Par définition ancrée dans un territoire, la politique de la ville s’est appuyée depuis sa naissance sur un partenariat fort entre l’Etat, les collectivités locales et leurs partenaires (bailleurs sociaux, milieux économiques, CAF, associations...). 

DE NOMBREUX DISPOSITIFS DE ZONAGE

La politique de la ville repose sur une géographie prioritaire, c’est-à-dire sur l’identification de quartiers particulièrement fragiles sur lesquels elle concentre ses moyens.

Les zones urbaines sensibles (ou ZUS) sont au nombre de 751 fin 2013. Elles ont été mises en place par la loi du 4 février 1995 d’orientation pour l’aménagement et le développement du territoire. Parmi les ZUS on distingue les zones de redynamisation urbaine (ZRU) et les zones franches urbaines (ZFU). Les ZRU et les ZFU bénéficient d’aides spécifiques sous forme d’exonérations fiscales et sociales.

Les zones urbaines sensibles constituent un sous-ensemble de l’ensemble plus large des 2 500 quartiers prioritaires objet des contrats urbains de cohésion sociale (CUCS) qui ont succédé aux contrats de ville pour la période 2007-2013.

Ces dernières années le nombre de quartiers prioritaires s’est accru et les dispositifs se sont juxtaposé, rendant peu lisible la politique de la ville et éparpillant les moyens.

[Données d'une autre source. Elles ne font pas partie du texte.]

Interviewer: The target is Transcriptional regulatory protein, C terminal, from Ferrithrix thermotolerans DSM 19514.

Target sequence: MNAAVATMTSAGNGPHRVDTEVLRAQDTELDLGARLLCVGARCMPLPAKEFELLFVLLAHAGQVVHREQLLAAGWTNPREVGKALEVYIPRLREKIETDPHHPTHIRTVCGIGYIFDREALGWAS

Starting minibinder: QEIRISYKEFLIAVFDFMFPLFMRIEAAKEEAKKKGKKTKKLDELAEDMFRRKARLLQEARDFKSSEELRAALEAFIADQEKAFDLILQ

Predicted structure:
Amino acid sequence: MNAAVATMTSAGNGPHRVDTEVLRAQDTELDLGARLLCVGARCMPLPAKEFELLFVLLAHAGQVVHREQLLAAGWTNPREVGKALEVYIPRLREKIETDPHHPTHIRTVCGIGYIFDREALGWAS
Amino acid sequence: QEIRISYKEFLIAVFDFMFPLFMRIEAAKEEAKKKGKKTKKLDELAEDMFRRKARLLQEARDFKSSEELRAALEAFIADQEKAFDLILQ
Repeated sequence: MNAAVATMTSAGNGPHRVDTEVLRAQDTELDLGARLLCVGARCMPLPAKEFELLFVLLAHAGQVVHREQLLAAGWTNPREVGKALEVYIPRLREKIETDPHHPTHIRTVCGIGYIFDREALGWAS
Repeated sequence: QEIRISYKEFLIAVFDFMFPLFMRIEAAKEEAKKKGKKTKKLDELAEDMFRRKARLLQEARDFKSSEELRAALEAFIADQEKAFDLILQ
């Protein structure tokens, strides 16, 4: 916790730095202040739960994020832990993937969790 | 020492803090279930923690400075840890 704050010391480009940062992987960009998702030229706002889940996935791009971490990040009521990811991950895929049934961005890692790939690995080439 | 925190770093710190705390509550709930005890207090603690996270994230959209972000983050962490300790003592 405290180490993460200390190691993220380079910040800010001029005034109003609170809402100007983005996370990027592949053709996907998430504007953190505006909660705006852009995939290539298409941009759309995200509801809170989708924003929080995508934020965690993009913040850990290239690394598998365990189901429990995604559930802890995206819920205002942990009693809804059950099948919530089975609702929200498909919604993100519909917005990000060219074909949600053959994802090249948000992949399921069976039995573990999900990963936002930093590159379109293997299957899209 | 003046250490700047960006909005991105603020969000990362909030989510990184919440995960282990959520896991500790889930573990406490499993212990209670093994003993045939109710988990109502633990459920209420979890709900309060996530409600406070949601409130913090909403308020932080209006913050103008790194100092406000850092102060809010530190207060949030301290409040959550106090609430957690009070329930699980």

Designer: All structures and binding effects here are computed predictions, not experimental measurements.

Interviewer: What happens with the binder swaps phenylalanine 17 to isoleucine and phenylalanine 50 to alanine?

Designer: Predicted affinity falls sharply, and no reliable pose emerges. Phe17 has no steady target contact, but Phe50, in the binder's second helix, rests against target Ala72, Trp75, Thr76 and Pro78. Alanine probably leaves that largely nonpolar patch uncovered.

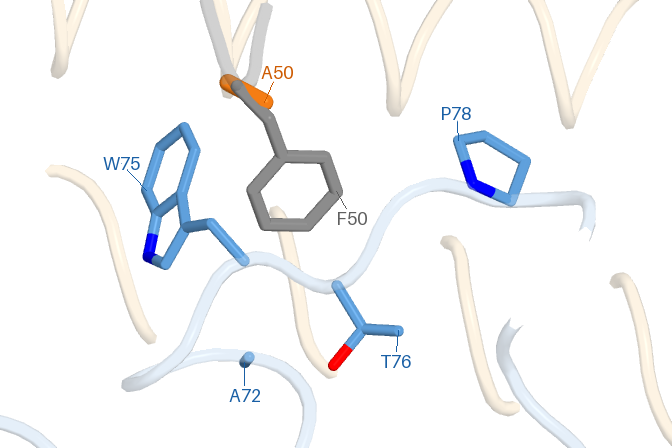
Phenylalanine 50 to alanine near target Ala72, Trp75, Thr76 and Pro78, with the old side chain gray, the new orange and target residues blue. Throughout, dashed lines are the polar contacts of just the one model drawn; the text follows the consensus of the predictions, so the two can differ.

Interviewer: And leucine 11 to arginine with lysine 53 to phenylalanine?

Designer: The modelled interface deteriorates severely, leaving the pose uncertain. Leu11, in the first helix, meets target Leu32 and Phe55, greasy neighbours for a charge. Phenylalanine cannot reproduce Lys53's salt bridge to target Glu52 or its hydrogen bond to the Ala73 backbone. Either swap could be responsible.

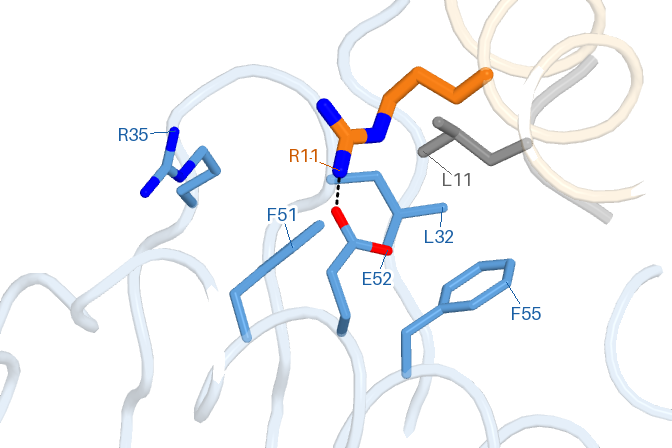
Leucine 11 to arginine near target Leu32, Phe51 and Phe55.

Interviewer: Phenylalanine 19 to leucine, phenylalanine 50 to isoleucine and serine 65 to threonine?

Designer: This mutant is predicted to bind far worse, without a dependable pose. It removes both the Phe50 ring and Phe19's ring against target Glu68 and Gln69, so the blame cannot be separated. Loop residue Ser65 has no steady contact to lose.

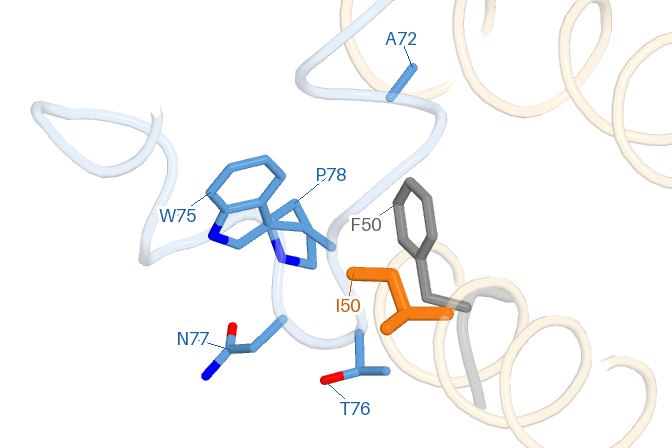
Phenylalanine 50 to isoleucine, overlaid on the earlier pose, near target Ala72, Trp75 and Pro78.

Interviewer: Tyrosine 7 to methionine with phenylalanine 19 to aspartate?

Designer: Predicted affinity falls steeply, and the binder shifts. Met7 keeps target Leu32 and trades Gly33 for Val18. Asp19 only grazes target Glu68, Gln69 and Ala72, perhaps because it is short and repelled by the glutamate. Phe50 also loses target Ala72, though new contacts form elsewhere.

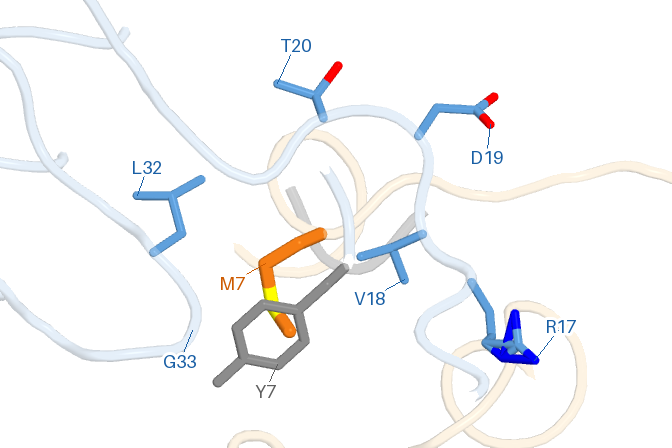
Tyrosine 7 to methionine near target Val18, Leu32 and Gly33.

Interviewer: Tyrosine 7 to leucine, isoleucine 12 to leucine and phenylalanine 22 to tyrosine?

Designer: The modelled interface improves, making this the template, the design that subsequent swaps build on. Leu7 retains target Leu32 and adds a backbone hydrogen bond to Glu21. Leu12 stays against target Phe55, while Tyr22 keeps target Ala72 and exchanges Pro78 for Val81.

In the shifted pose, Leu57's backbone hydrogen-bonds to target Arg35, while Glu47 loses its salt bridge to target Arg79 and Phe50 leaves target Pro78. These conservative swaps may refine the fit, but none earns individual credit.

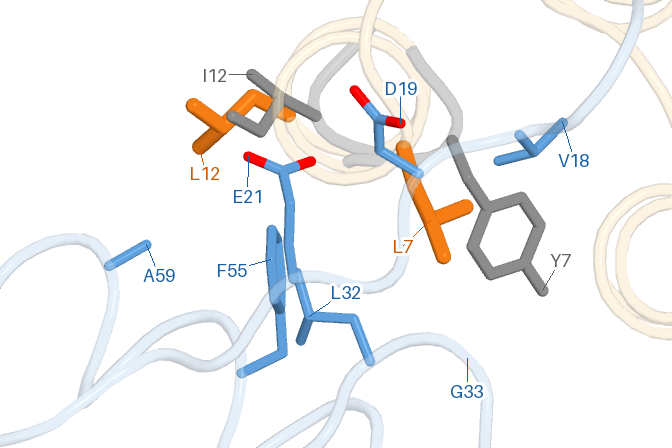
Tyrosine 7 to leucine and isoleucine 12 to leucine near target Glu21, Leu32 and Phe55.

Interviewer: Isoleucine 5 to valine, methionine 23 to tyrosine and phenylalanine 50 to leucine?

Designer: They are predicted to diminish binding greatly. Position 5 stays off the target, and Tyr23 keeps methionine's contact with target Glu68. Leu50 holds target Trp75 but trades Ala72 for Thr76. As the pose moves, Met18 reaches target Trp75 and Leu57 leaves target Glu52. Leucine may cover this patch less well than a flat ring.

Vers une nouvelle étape de la politique de la ville

La réforme lancée par François Lamy permettra de concentrer les moyens vers les territoires qui en ont le plus besoin et d’arrêter la dispersion en resserrant la géographie prioritaire. Par ailleurs, la nature même des contrats passés entre l’Etat et les collectivités territoriales va changer. Alors qu’auparavant les interventions étaient cloisonnées (rénovation urbaine, actions sociales…), les nouveaux contrats de ville seront des contrats globaux à l’échelle d’un quartier, qui devront prendre en compte le bâti, mais aussi le développement économique et l’action sociale, pour passer de la notion de contrat avec des programmes ciblés à un véritable projet de territoire. Enfin, les habitants seront plus associés aux décisions concernant leur quartier et participeront directement à l’élaboration et à la mise en œuvre des futurs contrats de ville.

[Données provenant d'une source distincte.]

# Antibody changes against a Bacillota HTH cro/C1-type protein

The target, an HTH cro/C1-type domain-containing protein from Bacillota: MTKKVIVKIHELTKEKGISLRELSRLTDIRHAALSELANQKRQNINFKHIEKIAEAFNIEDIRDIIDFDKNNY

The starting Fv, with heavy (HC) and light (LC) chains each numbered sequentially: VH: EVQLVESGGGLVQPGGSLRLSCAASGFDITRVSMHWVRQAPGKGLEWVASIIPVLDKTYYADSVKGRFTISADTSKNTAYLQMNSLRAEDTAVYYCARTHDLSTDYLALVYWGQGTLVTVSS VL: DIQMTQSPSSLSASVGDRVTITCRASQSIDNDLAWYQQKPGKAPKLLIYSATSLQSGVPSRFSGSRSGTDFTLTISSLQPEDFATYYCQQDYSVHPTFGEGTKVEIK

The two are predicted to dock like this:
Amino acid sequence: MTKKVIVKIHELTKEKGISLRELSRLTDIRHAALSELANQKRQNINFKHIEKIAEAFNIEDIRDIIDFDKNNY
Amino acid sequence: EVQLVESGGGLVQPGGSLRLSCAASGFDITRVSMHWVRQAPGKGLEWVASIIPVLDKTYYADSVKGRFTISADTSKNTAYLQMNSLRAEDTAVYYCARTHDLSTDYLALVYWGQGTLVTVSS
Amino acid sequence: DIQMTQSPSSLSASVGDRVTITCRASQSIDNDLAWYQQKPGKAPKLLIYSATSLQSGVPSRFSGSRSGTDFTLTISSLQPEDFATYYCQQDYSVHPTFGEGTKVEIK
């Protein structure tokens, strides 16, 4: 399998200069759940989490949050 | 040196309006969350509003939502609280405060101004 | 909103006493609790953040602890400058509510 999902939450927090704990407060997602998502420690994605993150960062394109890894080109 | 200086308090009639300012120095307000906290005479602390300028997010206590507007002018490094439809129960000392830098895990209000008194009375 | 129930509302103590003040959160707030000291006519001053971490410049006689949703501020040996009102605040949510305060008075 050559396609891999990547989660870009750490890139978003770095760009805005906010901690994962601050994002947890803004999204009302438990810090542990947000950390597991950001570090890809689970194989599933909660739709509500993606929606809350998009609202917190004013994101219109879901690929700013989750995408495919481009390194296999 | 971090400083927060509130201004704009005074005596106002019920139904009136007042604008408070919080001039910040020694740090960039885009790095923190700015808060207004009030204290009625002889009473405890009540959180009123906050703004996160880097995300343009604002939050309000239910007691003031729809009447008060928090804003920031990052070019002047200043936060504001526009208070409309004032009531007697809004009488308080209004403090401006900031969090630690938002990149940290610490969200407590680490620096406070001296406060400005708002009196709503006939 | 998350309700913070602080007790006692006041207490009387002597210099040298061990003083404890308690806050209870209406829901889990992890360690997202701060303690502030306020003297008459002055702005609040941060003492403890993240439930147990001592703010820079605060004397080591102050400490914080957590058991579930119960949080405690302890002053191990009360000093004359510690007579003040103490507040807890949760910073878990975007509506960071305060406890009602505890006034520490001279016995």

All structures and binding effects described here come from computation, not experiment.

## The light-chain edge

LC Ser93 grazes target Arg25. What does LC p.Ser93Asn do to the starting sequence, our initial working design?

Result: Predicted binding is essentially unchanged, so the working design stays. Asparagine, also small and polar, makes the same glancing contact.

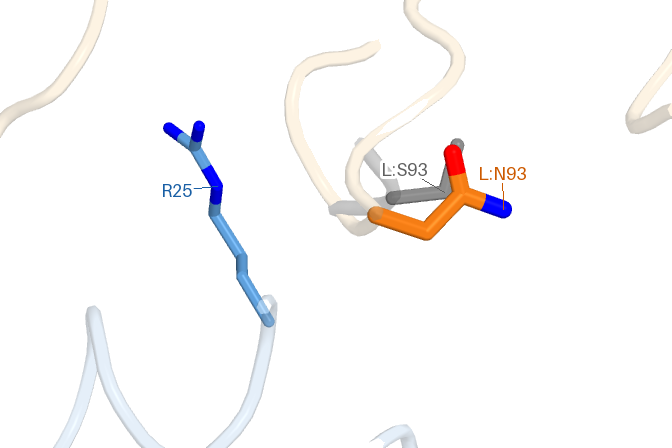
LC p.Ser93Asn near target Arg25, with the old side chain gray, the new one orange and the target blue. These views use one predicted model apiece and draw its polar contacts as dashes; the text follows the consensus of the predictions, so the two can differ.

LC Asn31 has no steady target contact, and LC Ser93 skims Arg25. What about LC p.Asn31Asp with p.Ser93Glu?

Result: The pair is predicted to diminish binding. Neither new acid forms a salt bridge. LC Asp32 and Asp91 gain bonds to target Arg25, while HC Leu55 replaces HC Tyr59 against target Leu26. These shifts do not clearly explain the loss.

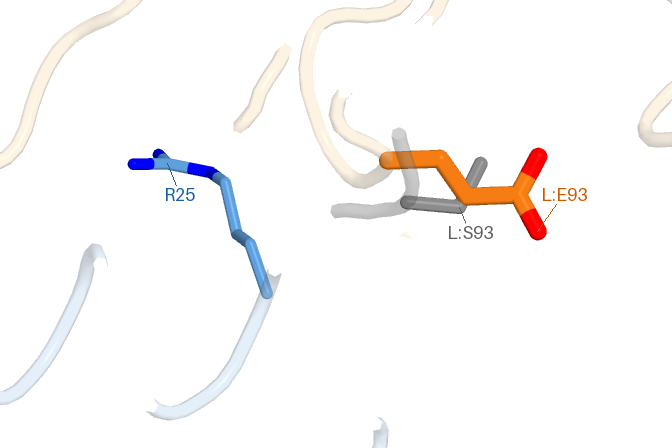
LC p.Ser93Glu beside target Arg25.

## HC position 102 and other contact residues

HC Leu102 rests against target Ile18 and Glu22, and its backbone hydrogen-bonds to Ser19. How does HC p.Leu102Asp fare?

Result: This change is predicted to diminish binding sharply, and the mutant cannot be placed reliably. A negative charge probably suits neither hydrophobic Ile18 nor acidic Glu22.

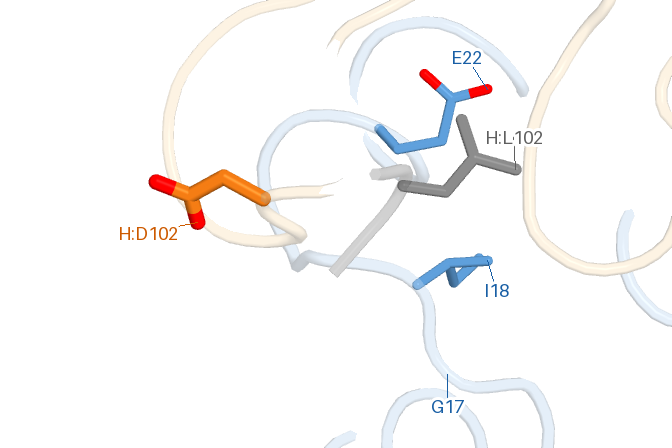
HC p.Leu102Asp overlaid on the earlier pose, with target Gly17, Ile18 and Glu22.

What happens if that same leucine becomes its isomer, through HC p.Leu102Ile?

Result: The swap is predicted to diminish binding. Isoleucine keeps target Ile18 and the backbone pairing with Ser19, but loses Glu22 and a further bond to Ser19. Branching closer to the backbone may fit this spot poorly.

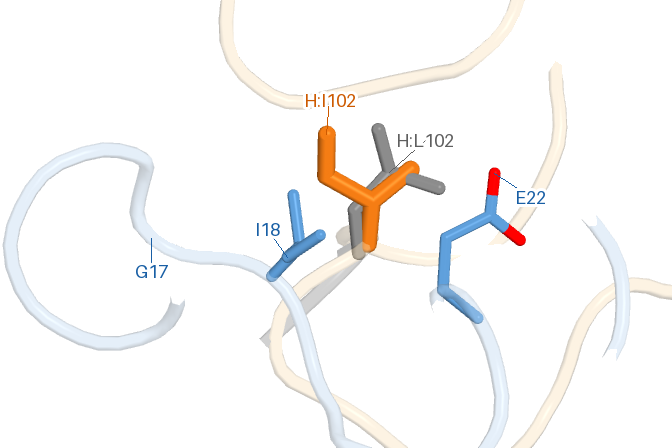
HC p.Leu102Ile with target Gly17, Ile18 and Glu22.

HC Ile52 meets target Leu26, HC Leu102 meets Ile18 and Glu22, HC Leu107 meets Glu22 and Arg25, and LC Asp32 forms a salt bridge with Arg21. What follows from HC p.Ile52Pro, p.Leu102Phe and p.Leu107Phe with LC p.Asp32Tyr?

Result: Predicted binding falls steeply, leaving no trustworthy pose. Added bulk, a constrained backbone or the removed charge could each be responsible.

Vous avez dit "quartiers sensibles" ?

Les quartiers que l’on appelle communément sensibles, en difficulté, prioritaires…. ont des caractéristiques communes : ce sont souvent des quartiers issus de la construction des grands ensembles des années 60, avec une concentration d’habitat social, souvent à l’extérieur des villes. L’environnement est marqué par des habitations qui ont vieilli, un manque d’équipements publics et de présence des services publics.
En 2013, 8 millions de personnes y habitent, cumulant les difficultés.
Ainsi, le taux de pauvreté dans les ZUS est près de trois fois plus élevé que dans les autres territoires ; le taux de chômage y est près de deux fois et demi supérieur ; leurs habitants se déclarent en moins bonne santé et rencontrent plus souvent des difficultés dans l’accès aux soins ; les élèves issus des collèges de ces quartiers restent plus souvent que les autres orientés vers des filières courtes.